Another one for those of you who prefer to watch telly than read books.
It’s that time again, when I show off the latest batch of classy videos that I’ve cobbled together in the garden shed with a pair of scissors, a roll of sellotape, and some sticky-back plastic. These ones cover our Chimborazo Sea to Summit Challenge last autumn, when we climbed 6,310m Chimborazo in Ecuador, starting from sea level on push bikes. Fans of my videos (have another drink, all of you) will be pleased to know that all the usual elements are there, including the shaky camera work and inane commentary.
If you prefer to watch them all in sequence, then I have created a complete YouTube playlist for them, which is about 29-minutes long. If you’ve not done it yet and have a bit more time on your hands, don’t forget to read my various trip reports and dispatches about the acclimatisation, the bike ride, the trek, and the climb.

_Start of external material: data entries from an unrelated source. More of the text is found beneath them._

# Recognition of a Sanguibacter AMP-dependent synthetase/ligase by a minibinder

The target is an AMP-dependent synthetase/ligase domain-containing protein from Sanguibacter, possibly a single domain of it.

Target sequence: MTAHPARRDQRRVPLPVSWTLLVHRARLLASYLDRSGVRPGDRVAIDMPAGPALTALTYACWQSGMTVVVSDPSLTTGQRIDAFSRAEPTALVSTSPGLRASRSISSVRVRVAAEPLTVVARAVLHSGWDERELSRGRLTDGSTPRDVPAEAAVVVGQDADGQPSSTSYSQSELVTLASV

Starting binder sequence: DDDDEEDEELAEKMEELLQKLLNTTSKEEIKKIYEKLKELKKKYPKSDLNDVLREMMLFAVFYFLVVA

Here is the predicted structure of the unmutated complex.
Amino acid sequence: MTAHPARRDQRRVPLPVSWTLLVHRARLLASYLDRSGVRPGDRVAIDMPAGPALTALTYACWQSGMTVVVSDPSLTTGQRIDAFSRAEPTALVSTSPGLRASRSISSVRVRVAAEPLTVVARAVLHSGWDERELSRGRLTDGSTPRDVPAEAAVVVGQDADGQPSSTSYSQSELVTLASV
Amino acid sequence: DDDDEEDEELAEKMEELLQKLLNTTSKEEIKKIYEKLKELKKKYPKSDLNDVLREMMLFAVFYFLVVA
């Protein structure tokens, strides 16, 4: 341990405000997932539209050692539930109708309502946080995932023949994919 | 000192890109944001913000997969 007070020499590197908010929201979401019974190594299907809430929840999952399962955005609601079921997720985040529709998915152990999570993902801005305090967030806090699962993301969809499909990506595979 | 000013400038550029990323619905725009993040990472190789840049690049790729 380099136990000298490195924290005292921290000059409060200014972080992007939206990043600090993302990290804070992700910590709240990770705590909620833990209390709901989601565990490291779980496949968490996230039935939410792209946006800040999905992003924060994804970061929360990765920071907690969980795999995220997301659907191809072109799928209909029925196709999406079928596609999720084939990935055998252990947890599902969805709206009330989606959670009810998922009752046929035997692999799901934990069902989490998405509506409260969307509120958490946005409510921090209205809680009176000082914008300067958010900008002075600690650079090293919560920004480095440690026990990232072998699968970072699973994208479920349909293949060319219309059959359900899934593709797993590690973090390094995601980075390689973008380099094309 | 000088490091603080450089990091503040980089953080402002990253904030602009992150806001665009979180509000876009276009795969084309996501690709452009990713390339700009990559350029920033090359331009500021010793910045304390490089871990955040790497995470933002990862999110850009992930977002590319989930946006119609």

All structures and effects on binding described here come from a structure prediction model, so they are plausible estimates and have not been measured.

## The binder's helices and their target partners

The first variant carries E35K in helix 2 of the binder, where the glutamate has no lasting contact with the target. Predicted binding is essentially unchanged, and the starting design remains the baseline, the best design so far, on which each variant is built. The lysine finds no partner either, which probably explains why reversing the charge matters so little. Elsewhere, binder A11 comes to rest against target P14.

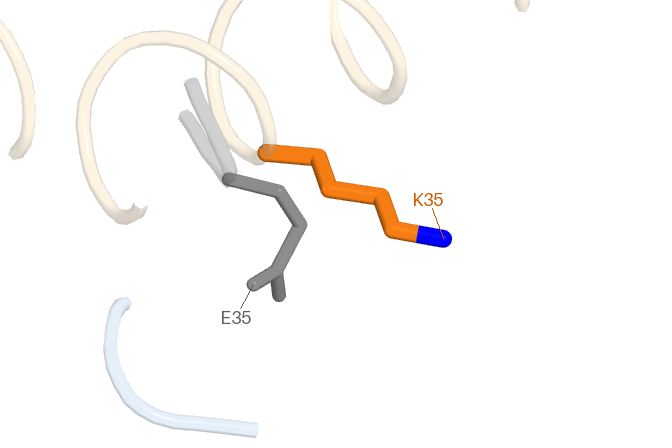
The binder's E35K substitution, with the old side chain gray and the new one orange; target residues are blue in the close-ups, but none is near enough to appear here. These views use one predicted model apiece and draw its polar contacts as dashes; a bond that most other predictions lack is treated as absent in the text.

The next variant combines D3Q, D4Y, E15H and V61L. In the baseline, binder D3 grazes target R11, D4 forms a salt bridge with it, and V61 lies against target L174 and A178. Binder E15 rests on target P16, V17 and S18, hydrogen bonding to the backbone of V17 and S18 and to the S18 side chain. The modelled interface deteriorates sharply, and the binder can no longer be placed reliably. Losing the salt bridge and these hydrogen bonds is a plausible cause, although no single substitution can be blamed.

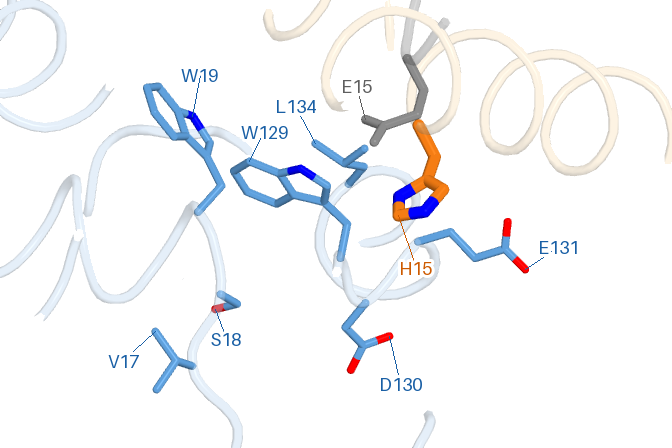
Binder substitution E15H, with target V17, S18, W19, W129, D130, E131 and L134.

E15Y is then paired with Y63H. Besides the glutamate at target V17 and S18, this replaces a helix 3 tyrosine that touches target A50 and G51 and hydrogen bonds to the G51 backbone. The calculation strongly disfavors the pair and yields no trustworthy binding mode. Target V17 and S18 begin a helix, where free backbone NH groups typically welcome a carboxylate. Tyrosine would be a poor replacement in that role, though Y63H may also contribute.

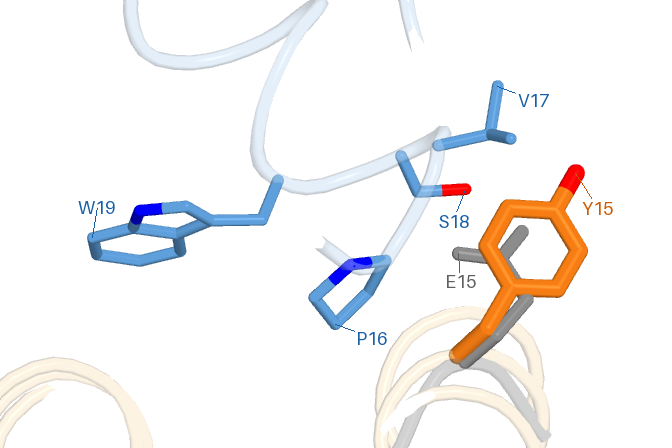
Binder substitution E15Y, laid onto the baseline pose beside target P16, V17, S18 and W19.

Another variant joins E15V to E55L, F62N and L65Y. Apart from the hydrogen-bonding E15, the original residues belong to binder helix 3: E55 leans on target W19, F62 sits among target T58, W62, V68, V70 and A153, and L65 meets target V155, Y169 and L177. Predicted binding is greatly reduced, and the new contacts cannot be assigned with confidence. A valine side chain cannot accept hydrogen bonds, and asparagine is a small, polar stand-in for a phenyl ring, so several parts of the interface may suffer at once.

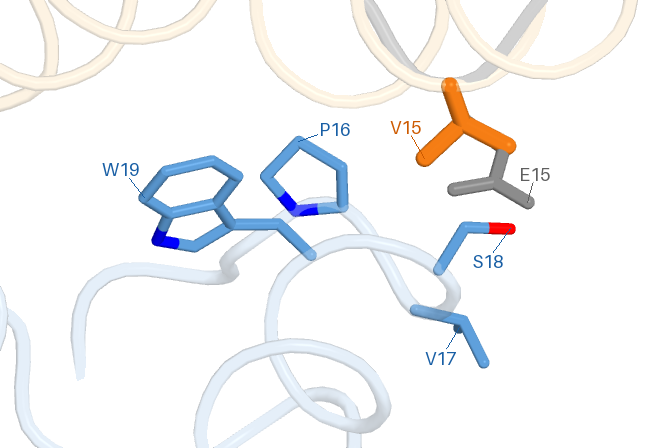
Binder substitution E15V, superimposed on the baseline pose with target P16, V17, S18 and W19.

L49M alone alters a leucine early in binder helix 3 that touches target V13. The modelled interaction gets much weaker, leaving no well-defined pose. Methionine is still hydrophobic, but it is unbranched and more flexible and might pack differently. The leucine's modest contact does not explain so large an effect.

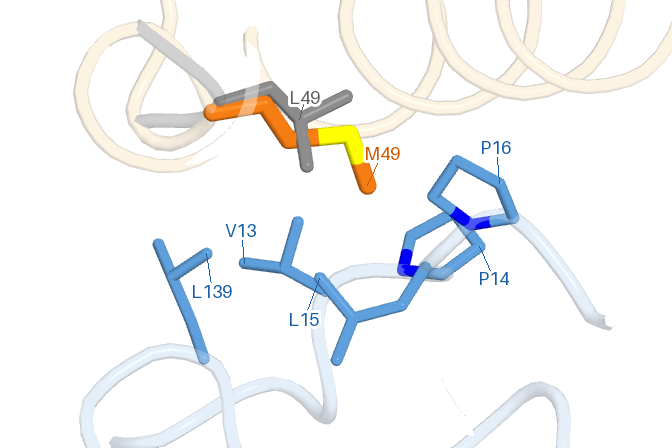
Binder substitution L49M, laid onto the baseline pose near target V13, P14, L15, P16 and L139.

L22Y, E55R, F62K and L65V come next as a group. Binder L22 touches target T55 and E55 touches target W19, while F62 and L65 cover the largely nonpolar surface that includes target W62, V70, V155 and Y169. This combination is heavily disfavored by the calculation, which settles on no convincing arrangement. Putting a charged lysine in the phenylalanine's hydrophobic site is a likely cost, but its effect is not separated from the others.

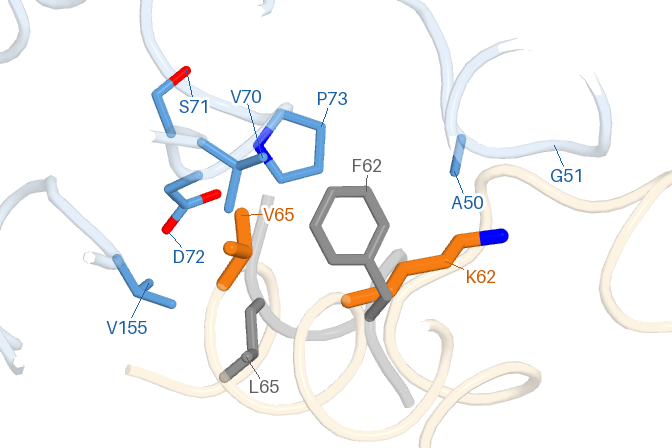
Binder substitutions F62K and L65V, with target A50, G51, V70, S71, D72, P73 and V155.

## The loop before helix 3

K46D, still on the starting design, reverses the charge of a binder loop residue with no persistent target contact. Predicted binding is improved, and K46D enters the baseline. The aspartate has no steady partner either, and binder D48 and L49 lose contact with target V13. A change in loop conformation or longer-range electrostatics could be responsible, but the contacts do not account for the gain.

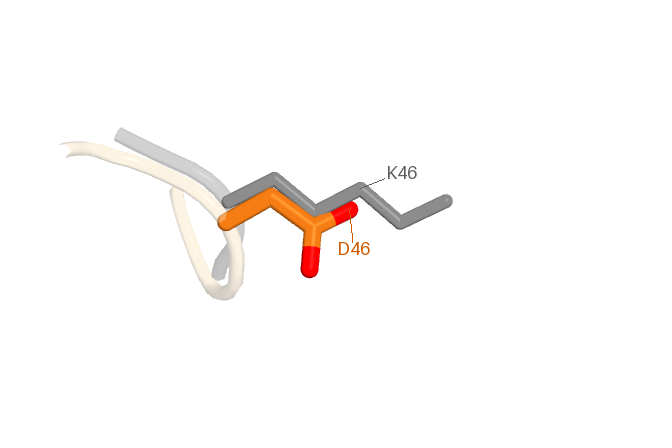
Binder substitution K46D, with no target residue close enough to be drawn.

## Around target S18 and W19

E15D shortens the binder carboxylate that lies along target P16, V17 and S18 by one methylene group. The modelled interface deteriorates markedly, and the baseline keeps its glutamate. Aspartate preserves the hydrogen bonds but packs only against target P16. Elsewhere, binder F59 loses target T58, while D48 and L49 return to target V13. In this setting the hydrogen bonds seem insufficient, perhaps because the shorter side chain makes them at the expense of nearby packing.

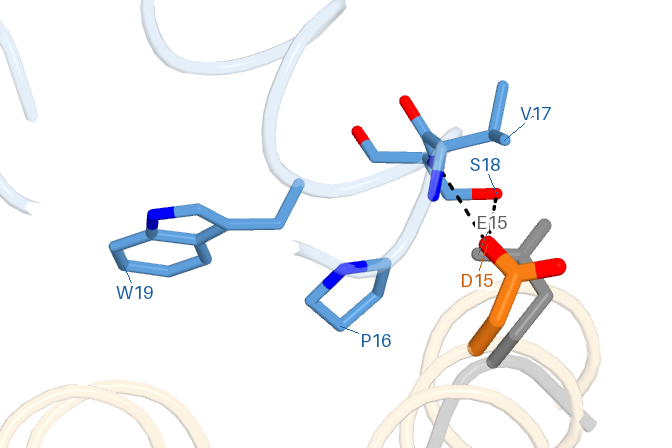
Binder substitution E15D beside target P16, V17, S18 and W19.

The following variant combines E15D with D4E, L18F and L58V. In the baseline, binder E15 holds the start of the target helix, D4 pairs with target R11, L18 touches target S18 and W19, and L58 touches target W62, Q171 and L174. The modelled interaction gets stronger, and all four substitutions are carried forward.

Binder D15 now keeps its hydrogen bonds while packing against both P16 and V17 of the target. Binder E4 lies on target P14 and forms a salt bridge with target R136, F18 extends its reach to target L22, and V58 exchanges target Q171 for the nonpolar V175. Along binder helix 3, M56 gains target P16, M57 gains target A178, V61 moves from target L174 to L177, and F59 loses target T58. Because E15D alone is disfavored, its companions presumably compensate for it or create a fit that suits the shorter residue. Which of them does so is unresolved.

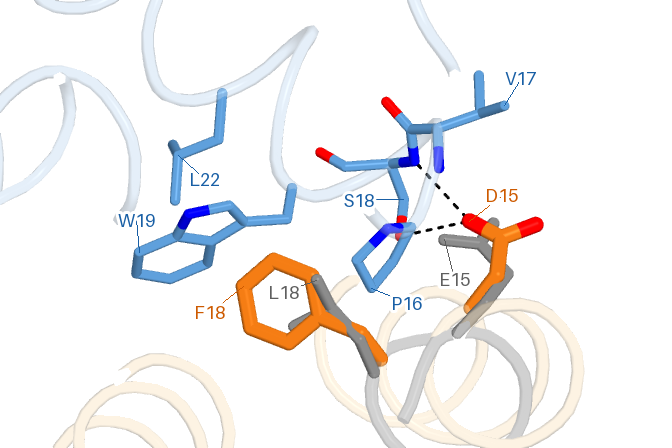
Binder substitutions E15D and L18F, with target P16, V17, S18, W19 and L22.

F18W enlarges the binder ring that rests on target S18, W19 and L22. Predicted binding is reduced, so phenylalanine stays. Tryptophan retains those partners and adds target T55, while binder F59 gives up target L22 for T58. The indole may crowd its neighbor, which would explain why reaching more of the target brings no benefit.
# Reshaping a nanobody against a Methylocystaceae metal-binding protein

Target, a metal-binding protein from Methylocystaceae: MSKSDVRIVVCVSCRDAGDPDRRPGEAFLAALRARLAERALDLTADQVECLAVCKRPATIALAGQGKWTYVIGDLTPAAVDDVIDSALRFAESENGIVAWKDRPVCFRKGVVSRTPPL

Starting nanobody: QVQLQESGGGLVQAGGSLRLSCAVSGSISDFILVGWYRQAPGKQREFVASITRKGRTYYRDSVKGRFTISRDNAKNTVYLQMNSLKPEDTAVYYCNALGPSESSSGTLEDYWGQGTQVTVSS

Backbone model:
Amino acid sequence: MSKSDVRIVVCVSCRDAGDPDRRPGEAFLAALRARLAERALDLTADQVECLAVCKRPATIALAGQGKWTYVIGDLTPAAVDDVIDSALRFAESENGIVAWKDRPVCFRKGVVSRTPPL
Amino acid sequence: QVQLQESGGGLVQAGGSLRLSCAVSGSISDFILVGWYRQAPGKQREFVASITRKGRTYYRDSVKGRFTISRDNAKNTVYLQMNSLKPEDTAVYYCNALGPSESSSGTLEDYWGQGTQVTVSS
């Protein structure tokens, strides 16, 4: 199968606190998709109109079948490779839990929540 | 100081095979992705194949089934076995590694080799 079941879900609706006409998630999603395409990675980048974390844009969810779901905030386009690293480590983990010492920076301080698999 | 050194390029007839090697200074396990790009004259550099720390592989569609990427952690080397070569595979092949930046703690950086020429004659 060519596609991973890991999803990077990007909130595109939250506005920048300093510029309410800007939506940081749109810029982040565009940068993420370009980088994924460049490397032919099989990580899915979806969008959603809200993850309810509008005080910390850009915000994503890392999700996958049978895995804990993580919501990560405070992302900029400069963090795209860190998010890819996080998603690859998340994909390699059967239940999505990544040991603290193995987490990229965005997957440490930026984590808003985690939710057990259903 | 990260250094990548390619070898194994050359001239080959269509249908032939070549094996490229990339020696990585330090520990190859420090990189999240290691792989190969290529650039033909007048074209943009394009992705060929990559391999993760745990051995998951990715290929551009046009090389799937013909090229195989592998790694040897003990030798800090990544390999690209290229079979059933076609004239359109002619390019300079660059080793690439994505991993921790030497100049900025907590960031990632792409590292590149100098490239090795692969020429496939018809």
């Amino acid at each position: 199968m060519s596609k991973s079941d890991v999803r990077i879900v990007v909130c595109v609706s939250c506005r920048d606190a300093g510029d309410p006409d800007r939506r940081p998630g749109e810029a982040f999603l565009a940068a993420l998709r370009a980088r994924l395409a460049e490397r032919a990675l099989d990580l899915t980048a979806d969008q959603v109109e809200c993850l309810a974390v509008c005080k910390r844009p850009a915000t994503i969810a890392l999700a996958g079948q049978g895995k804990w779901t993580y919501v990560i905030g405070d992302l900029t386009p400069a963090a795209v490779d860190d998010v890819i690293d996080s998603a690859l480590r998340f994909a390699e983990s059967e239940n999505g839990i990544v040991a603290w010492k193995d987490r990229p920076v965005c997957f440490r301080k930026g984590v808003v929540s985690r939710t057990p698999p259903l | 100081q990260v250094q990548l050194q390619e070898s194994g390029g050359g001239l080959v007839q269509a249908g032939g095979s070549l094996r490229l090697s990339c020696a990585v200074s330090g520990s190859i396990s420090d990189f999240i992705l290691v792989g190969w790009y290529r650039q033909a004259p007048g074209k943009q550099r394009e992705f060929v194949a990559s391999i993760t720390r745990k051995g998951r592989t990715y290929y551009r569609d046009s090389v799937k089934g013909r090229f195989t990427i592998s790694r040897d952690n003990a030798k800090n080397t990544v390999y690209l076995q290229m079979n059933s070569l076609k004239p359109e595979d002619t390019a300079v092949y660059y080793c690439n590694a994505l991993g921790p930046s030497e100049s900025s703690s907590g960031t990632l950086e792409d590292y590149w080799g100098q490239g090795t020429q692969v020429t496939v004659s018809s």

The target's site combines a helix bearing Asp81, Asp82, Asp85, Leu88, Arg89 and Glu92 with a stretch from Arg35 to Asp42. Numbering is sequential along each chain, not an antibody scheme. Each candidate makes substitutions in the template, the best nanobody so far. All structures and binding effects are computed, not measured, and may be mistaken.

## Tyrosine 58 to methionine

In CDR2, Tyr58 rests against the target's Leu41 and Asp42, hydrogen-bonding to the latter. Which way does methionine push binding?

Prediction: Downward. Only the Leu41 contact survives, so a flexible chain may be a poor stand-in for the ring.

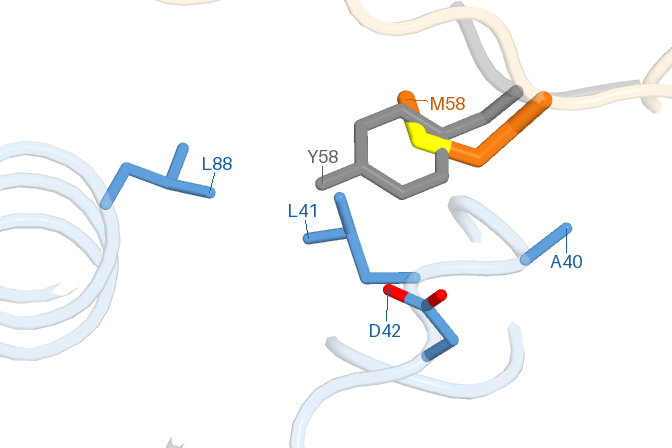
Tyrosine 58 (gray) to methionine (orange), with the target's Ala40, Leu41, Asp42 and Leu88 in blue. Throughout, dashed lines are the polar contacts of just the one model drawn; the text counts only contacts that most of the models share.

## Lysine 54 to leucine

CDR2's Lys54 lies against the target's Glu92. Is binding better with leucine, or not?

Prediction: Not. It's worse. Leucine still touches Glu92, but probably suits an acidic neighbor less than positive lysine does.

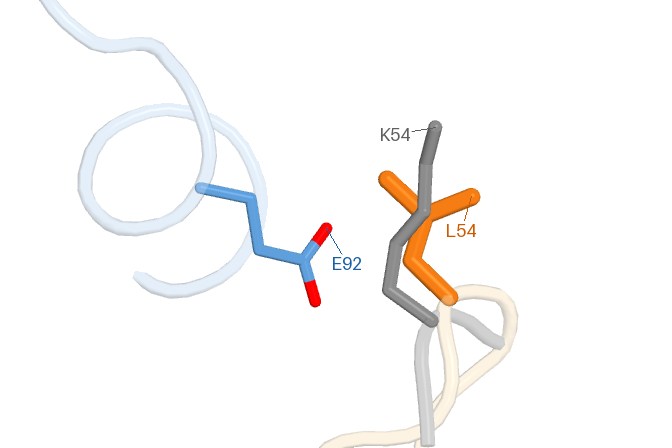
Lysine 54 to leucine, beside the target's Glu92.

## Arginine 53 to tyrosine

Anyway, here are the videos.
To complete the Sea to Summit Challenge we were going to have to pedal from sea level to an altitude of around 4,300m. This wasn’t going to happen unless we were pre-acclimatised, so this first series of videos covers our acclimatisation programme.
We climbed (or tried to climb) three volcanoes in Ecuador’s central highlands. Our first successful ascent was of a mountain almost everybody who goes trekking in Ecuador climbs at some point, 4,798m Rucu Pichincha. It’s arguably the country’s most accessible mountain, towering directly above Quito. It’s just a short hike to the summit from the top of a cable car above the city. The route crosses grasslands, before zigzagging up a scree slope, with an easy scramble just below the summit.
Our other two acclimatisation peaks are two less frequently climbed volcanoes, that I wanted to climb because they were both peaks of which Edward Whymper had made the first ascent with the Carrels in 1880. We would be following Whymper’s route from Guayaquil to Chimborazo later in the trip.
Cotacachi (4,944m) is a complex rocky peak a day’s drive from Quito in the north of the country. It was very cold and windy that day, and we found ourselves climbing in thick clouds that swept across the rocky south ridge. We turned back a couple of hundred metres short of the summit because verglas (thin films of ice on rock) would present a hazard on the way down. This video includes a hike around Cuicocha, the Guinea Pig Lake, a turquoise crater lake on the mountain’s south side. It’s a lovely hike that’s well worth a visit.
Our third peak was a more familiar one that I’m surprised isn’t climbed more often. Sincholagua (4,873m) is the pink rocky peak that looks across the Limpiopungo Plains beneath the car park and refuge on Cotopaxi, Ecuador’s most popular big volcano.
It took some creative driving by Pablo, our guide and support driver for the bike ride, to get our Toyota Land Cruiser up grassy slopes to a point that reduced our ascent to a short day hike. It was mostly a trek up rocky and scree-laden slopes, but the last 30m is a bit more technical. The final part is vertical, and as none of us were rock climbers we had stop just below the summit.
We did the climb in mist, which cleared just as we were returning to the vehicle. We were surprised to look back and see that the very top of Sincholagua is in fact an ice needle. It’s no wonder we didn’t get up, but we do intend to return with a climbing guide some day and complete those last 30m.
The bike ride
This slightly longer video covers the entire cycling part of the Sea to Summit Challenge. We started at sea level in Guayaquil, then biked up to the Chimborazo park gate at 4,300m. I started off positively, but food poisoning in Guaranda, halfway up the Andes, knocked me back. Some of this footage, recorded on Edita’s GoPro camera, makes painful viewing for me. Look out for the short clip of me lying on my back by the side of the road.
Following my collapse just before the park gate, Edita had to whiz down the hill to Riobamba (2,800m) on her own. I rejoined her for the final day of the bike ride up the Pan-American Highway to the peaceful railway station at Urbina (3,600m). I was slowly on the road to recovery.
The trek and the climb
This one’s a bit more pleasing on the eye. It features our trek round the east and north sides of Chimborazo and ascent of its sister peak Carihuairazo. The paramo grasslands on the east side of Chimborazo contained some of the nicest trekking I’ve done in Ecuador. By contrast the western side to Carrel Hut was stark and barren. Edita decided to round off this section with a run down to the park gate.
Edita’s summit footage on Chimborazo really captures the joy we experienced on completing the challenge. Look out for a new, cleaner me describing the ‘jolly cold’ conditions on the summit in my ‘jolly tired’ state. There are times when I would have used less polite adjectives. The end of the video includes some fun and games we had in the Amazon jungle to celebrate our success.